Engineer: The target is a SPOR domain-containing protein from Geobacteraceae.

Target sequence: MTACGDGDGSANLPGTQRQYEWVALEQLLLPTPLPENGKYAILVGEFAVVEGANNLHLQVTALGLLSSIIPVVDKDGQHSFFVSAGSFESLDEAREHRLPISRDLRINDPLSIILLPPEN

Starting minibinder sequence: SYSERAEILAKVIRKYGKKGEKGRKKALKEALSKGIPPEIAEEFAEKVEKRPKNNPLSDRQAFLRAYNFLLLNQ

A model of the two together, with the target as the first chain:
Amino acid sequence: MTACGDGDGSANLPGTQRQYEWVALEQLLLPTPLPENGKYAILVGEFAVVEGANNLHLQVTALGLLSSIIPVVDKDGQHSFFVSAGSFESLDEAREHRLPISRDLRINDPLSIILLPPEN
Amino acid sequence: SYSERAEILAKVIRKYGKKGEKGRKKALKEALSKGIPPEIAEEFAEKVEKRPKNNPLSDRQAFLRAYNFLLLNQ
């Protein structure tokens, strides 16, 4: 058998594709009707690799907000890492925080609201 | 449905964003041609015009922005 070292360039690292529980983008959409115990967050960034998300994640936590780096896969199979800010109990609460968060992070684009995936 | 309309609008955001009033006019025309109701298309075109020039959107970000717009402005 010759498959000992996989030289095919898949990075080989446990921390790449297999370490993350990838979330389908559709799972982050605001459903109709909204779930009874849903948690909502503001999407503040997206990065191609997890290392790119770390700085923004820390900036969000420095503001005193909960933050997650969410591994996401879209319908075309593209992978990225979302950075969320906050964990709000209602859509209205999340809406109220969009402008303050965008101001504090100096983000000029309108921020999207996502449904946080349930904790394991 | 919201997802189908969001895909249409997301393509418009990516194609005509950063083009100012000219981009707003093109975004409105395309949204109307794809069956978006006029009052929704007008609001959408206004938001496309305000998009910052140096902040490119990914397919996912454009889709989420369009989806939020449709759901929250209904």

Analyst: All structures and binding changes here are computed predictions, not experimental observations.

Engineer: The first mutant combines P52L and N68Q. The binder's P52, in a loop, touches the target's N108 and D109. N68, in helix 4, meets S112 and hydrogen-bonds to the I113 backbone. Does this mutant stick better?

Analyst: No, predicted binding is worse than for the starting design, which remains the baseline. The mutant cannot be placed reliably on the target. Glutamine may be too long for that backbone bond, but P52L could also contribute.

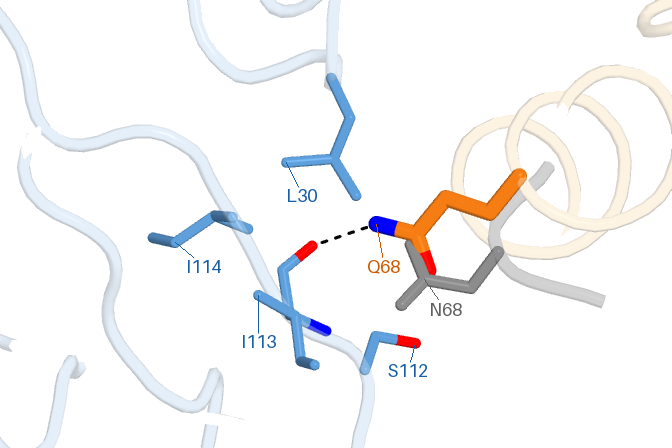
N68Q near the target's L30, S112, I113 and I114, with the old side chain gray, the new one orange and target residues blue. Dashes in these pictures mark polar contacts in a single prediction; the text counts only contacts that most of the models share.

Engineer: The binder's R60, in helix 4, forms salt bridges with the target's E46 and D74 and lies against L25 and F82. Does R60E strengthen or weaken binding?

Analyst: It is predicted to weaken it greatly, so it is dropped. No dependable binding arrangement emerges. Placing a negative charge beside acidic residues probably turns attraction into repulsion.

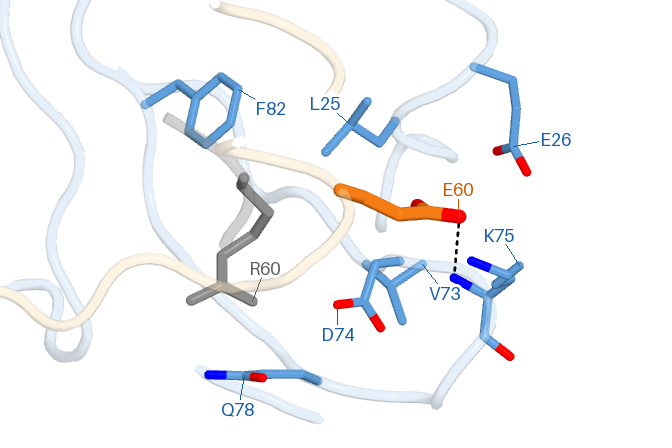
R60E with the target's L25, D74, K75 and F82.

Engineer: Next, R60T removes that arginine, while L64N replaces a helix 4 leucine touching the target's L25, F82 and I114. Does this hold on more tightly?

_YOUR INSTRUCTIONS_. Starting at the line that holds "Engineer: The binder's", copy each line exactly through the end of the listing, both ends included. Leave the pictures out.

_SOLUTION TO THIS EXERCISE_.
Engineer: The binder's R60, in helix 4, forms salt bridges with the target's E46 and D74 and lies against L25 and F82. Does R60E strengthen or weaken binding?

Analyst: It is predicted to weaken it greatly, so it is dropped. No dependable binding arrangement emerges. Placing a negative charge beside acidic residues probably turns attraction into repulsion.

R60E with the target's L25, D74, K75 and F82.

Engineer: Next, R60T removes that arginine, while L64N replaces a helix 4 leucine touching the target's L25, F82 and I114. Does this hold on more tightly?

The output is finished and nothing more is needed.